Depending on the type of
negligence involved, a misrepresentation that is not innocent or fraudulent can
give rise to action either under common law or statute. Under Hedley the House of Lords held obiter that negligent statements could
attract liability under the common law of tort, for a misrepresentation which
causes economic loss to the plaintiff, allowing for damages to be recovered. This
is called a negligent misstatement. Under negligent misstatement, liability
arises if it is reasonable to assume that the plaintiff would rely upon the
statement given and if there is a special relationship, which does not have to
be contractual, between the two parties. As seen in Harris v Wyre Forest District Council 1988 AC 831, Benjamin’s
Looking Glass does have a special relationship with Shahida insofar as they
have specialist knowledge in the field of art, and thus have a duty of care to
give correct information to a purchaser (Westlaw UK, 2018m). It can reasonably
be assumed that, as illustrated in Chaudhry
v Prabhakar 1988 All ER 718, that Shahida would rely upon that statement
and be induced into a contract (Westlaw UK, 2018n). As seen in Smith v Eric S. Bush the defendant must
be aware that the plaintiff would rely upon their statements, which in this
case can be reasonably assumed. However, being under common law, the burden of
proof for the existence and breach of duty of care are imposed upon the
plaintiff.

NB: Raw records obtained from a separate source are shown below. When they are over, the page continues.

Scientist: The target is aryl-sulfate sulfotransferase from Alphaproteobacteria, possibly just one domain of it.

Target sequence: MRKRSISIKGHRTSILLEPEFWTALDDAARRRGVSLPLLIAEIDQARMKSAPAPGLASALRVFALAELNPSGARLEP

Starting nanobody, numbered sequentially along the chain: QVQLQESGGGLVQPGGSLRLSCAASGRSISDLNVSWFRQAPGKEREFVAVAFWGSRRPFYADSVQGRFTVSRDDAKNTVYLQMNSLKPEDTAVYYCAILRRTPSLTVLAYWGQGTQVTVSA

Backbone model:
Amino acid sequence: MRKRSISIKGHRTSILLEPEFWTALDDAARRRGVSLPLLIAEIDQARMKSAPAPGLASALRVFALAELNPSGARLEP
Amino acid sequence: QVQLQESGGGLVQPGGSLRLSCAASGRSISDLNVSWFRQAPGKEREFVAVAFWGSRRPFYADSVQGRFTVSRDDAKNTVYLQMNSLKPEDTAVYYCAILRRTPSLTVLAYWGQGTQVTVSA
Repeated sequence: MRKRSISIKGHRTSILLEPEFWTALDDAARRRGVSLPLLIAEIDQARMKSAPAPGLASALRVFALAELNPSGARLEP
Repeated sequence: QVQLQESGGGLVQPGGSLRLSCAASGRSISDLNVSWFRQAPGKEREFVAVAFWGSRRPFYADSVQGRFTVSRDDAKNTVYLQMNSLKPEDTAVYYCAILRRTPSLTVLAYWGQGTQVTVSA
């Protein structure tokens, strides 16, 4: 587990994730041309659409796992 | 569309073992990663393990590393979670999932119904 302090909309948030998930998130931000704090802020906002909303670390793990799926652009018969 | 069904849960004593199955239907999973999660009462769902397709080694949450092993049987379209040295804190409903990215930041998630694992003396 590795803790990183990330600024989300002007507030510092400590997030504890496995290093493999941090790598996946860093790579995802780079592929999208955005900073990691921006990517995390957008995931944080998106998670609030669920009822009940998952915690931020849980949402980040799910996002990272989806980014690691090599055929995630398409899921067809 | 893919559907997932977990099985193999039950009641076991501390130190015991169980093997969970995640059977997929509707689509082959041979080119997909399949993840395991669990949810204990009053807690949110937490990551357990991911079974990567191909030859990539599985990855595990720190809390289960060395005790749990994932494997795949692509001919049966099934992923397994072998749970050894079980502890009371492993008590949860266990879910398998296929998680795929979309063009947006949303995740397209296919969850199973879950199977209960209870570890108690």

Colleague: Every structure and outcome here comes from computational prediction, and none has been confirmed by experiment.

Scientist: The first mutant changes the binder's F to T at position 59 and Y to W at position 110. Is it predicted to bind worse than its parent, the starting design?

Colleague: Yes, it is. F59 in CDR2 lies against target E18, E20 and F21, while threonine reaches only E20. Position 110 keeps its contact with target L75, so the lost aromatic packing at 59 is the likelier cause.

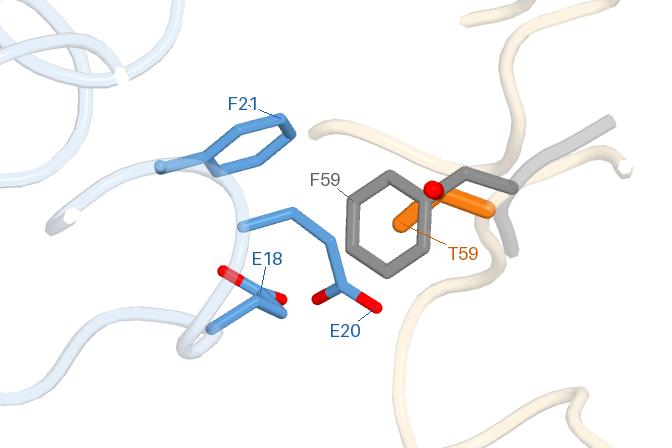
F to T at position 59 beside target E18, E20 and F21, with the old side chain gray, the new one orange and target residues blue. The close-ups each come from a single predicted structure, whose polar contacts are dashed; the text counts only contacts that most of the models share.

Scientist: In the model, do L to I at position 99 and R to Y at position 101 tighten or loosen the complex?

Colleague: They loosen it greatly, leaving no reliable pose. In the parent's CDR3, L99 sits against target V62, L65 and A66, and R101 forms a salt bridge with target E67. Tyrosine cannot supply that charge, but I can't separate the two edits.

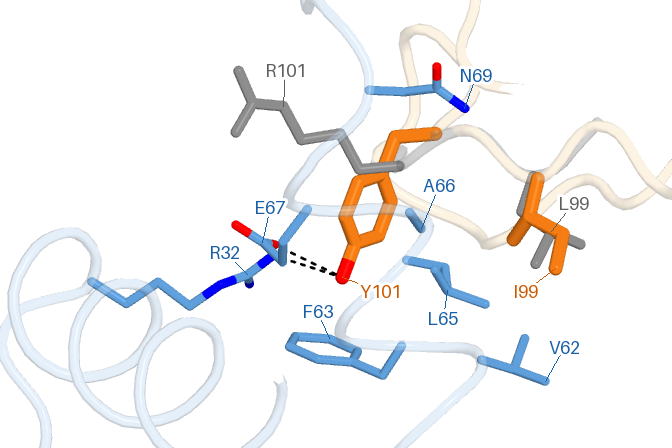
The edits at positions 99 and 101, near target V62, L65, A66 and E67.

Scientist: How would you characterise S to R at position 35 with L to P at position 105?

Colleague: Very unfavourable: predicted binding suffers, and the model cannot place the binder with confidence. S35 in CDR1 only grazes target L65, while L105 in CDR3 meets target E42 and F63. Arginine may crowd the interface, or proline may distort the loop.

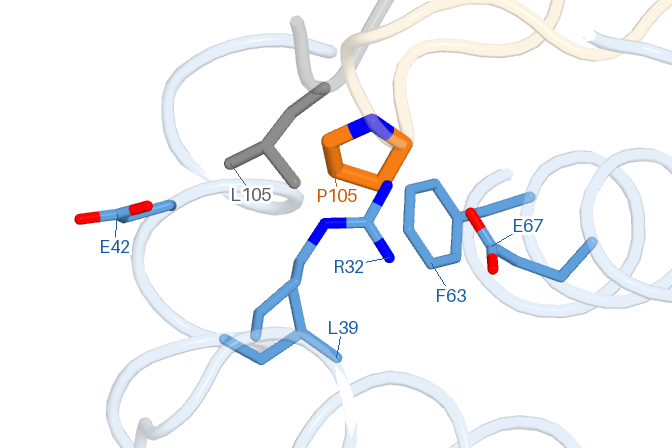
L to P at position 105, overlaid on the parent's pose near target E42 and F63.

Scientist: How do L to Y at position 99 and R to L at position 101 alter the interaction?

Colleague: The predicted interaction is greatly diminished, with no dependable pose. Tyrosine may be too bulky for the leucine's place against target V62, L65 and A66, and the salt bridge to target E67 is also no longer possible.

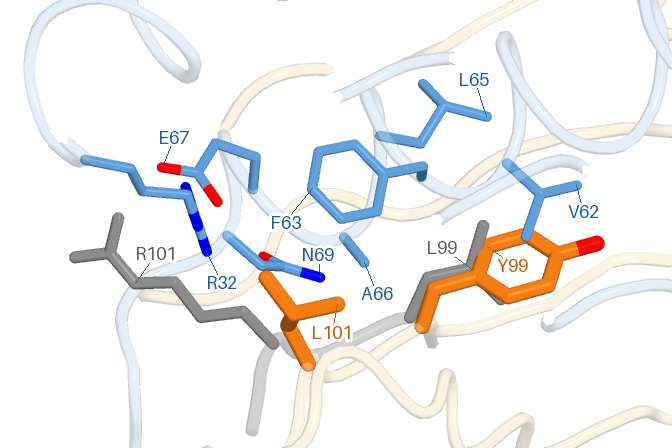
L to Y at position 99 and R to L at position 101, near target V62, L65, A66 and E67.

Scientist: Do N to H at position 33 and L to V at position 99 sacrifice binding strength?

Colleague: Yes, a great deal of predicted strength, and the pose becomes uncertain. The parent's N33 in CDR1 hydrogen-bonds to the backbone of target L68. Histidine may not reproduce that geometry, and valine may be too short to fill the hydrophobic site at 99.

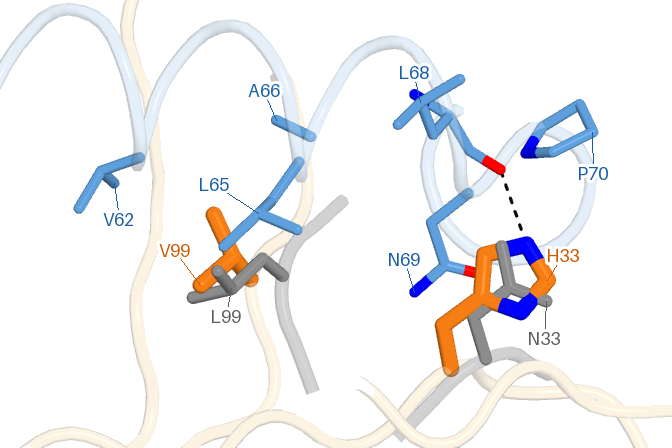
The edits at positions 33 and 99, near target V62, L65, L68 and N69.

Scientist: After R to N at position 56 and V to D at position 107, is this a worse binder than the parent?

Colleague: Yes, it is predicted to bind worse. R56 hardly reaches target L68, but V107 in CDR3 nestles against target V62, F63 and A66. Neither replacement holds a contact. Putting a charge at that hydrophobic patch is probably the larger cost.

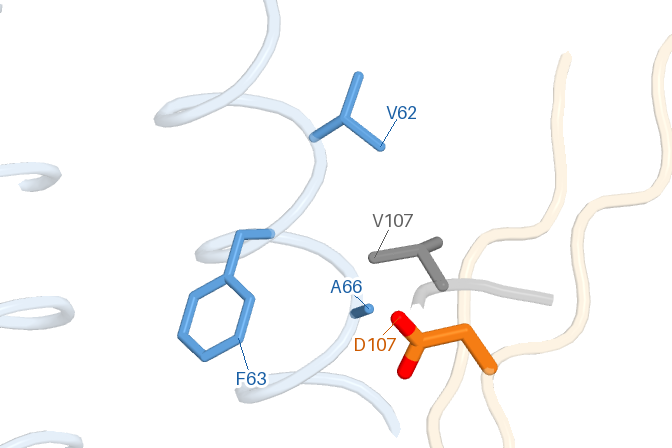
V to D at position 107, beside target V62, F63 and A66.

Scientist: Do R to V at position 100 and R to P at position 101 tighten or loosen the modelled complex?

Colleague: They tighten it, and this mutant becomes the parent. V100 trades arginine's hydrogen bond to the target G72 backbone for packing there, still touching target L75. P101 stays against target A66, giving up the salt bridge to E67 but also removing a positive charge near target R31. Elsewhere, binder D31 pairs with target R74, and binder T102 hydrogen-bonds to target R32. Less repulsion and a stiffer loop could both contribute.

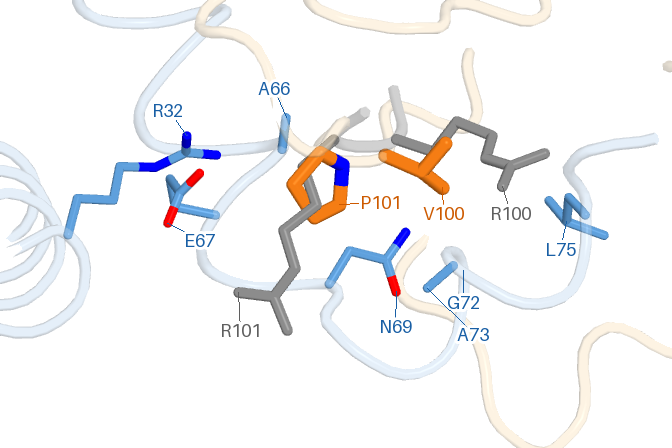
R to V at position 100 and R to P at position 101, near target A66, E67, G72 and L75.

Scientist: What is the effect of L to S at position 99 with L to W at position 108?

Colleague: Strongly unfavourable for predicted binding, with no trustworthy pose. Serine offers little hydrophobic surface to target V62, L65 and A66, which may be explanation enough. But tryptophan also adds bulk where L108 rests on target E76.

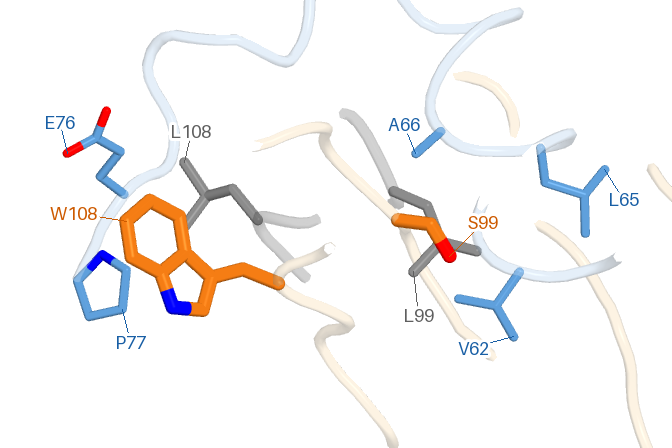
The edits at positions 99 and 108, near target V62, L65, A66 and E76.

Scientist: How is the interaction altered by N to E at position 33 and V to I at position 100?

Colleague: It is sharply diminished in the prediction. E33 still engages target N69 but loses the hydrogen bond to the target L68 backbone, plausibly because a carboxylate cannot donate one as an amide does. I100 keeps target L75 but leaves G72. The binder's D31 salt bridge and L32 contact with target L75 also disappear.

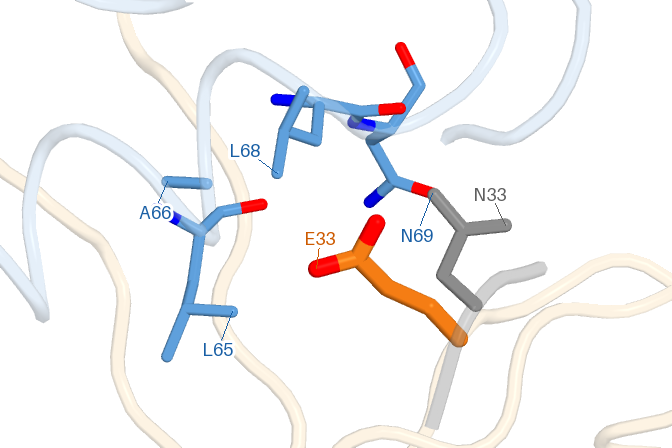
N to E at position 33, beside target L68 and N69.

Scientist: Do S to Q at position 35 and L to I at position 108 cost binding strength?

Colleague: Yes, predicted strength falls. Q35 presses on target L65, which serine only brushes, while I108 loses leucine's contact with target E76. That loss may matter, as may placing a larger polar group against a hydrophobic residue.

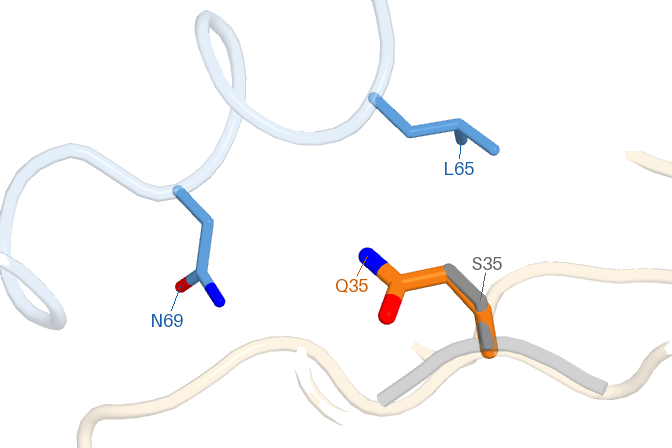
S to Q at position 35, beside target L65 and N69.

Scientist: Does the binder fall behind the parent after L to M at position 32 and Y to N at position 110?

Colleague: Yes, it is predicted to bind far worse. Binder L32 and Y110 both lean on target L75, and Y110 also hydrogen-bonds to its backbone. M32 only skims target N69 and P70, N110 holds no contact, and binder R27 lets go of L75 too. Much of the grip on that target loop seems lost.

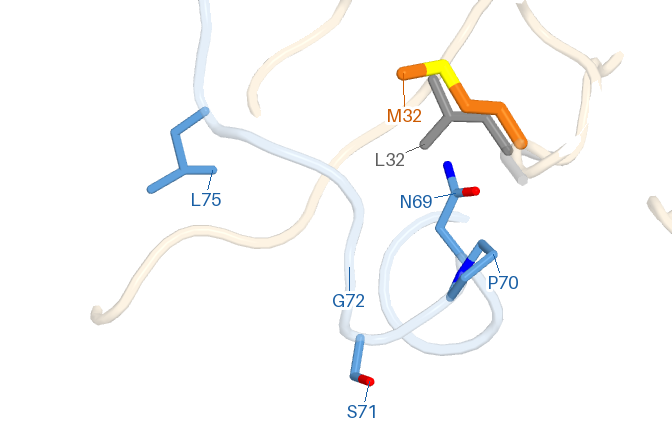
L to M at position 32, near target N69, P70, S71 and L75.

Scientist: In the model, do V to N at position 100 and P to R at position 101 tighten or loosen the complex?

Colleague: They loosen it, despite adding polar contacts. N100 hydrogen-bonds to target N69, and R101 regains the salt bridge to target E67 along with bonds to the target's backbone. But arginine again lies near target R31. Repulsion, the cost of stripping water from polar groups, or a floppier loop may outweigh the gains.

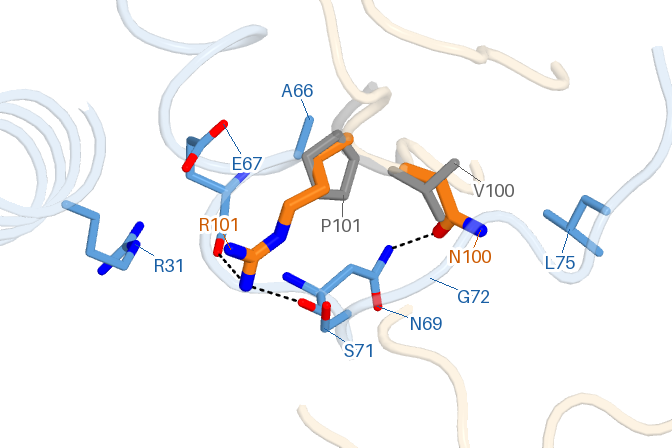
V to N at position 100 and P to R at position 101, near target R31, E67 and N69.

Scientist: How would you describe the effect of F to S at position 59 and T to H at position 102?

Under negligent misstatement, Shahida could make a claim for
rescission and/or damages. However, as Benjamin’s Looking Glass possesses
special skill and knowledge in the field of art, an action can also be brought
for negligent misrepresentation under the statutory basis of MA 1967. It is
under statutory law that the burden of proof will then be upon the defendant to
prove that the misstatement was genuinely believed to be true up until the
contract was made, and not a fraudulent misrepresentation. The remedies under
this statute are the same as if it were brought under common law.

 

Based upon the four types of misrepresentation,
it is likely that a court will find that Shahida has suffered economic loss
insofar as the picture she was sold, that Benjamin’s Looking Glass did have a
duty of care imposed, and that Shahida did rely upon the statements. It would
be a stronger case under negligent misrepresentation, as it would be the
defendant who has the burden of proof.

 

In conclusion, Shahida could
claim for breach of, claiming unliquidated damages of £20,000, minus the
current value of the current picture at £2,500, giving £17,500 unliquidated
damages. Restoration costs are irrelevant as they would be needed regardless. As
a common law remedy, the burden of proof would be upon Shahida, making it a
more difficult claim, considering, as it was not mentioned, there was no
written contract and that the event was five years ago, casting doubt on what
was said or done.  Under statute, Shahida
could bring a strong action of inducement under negligent misrepresentation,
claiming rescission, to return the painting for her money back, less £500
restoration costs, plus damages at the court’s discretion.